***** Supplied material *****
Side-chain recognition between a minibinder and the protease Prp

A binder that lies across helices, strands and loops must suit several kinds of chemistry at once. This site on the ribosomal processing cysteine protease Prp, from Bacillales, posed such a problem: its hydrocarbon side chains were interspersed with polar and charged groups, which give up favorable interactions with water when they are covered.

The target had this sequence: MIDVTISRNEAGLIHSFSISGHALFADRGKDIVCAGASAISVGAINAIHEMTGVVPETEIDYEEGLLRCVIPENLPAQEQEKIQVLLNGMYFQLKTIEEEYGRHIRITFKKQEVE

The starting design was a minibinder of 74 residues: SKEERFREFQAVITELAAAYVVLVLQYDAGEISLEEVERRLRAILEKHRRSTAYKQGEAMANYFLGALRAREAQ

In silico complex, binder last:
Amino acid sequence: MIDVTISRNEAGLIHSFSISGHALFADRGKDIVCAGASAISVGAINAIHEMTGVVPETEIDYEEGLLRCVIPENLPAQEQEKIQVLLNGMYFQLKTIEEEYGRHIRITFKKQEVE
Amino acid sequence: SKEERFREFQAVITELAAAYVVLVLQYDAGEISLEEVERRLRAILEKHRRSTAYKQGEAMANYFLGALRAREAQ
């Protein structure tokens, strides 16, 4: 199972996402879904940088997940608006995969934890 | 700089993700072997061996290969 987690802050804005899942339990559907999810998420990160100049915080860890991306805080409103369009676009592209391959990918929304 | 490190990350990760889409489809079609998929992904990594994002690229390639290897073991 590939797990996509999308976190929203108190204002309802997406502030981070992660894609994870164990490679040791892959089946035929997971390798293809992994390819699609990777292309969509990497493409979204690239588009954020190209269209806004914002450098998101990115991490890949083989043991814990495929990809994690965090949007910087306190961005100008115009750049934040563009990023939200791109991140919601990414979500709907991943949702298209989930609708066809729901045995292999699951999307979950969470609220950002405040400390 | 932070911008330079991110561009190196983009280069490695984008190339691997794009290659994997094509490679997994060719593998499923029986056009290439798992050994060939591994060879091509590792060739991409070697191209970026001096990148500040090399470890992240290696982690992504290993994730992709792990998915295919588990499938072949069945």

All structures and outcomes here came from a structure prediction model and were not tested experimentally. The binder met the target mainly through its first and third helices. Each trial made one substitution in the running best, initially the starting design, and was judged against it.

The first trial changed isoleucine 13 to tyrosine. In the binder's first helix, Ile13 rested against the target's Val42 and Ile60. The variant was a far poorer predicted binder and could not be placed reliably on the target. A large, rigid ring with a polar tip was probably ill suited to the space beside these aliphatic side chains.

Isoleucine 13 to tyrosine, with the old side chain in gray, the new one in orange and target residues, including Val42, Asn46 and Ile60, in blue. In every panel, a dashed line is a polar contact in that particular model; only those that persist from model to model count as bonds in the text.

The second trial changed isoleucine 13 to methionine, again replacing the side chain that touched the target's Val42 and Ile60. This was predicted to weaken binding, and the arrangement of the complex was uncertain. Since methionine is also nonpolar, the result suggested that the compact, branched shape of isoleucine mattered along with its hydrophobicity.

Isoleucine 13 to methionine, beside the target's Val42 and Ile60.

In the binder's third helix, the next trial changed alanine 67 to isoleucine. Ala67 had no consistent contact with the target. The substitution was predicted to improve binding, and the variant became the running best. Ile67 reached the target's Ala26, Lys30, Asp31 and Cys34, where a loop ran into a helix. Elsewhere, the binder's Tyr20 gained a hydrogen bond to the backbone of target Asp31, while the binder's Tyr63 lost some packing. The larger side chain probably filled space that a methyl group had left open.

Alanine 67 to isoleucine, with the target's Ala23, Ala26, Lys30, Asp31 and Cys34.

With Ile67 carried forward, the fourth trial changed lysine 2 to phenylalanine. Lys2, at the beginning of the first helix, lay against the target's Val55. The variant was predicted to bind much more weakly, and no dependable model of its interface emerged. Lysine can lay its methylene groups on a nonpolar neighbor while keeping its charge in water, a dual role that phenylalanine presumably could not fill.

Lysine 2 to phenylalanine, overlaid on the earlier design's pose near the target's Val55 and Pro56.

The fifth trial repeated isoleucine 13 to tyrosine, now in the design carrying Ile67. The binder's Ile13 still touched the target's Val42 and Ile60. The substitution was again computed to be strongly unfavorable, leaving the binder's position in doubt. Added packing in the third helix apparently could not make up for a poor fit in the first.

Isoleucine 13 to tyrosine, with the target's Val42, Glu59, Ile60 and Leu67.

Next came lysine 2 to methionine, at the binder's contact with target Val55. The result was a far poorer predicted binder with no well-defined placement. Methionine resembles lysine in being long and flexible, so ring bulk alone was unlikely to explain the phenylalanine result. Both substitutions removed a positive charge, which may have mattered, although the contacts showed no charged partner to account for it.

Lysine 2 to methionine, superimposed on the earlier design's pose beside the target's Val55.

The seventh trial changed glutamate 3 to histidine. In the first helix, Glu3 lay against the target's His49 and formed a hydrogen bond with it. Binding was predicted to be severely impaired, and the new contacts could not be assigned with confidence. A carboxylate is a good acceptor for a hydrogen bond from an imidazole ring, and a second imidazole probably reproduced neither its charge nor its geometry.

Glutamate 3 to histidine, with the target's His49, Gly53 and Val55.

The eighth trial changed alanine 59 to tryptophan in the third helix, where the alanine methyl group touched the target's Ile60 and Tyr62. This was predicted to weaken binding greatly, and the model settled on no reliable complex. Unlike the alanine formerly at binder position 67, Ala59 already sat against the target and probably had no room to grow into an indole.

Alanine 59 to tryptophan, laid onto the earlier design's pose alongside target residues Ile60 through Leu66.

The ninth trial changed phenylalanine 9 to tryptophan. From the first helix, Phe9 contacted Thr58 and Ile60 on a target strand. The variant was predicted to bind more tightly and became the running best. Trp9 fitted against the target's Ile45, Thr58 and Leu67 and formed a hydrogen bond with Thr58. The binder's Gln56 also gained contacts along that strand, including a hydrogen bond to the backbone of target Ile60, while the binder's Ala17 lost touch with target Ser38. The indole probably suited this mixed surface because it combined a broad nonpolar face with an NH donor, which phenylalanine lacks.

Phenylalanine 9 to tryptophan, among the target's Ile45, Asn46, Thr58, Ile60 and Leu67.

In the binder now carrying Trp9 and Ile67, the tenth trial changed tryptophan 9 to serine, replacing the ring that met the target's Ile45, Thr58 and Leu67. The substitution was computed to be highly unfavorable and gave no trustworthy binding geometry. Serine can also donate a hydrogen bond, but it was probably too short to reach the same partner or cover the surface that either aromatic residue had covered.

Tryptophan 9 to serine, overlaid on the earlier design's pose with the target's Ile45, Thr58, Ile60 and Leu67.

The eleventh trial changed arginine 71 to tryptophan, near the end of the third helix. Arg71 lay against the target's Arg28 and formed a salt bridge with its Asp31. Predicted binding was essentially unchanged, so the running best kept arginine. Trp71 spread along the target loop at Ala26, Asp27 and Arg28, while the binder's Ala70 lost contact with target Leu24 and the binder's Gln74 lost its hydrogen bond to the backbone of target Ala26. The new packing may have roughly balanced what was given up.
*****
_Directions for this task_:
Your answer should consist of copies of the lines above that include the string "minibinder".

_Expected answer_:
Side-chain recognition between a minibinder and the protease Prp
The starting design was a minibinder of 74 residues: SKEERFREFQAVITELAAAYVVLVLQYDAGEISLEEVERRLRAILEKHRRSTAYKQGEAMANYFLGALRAREAQ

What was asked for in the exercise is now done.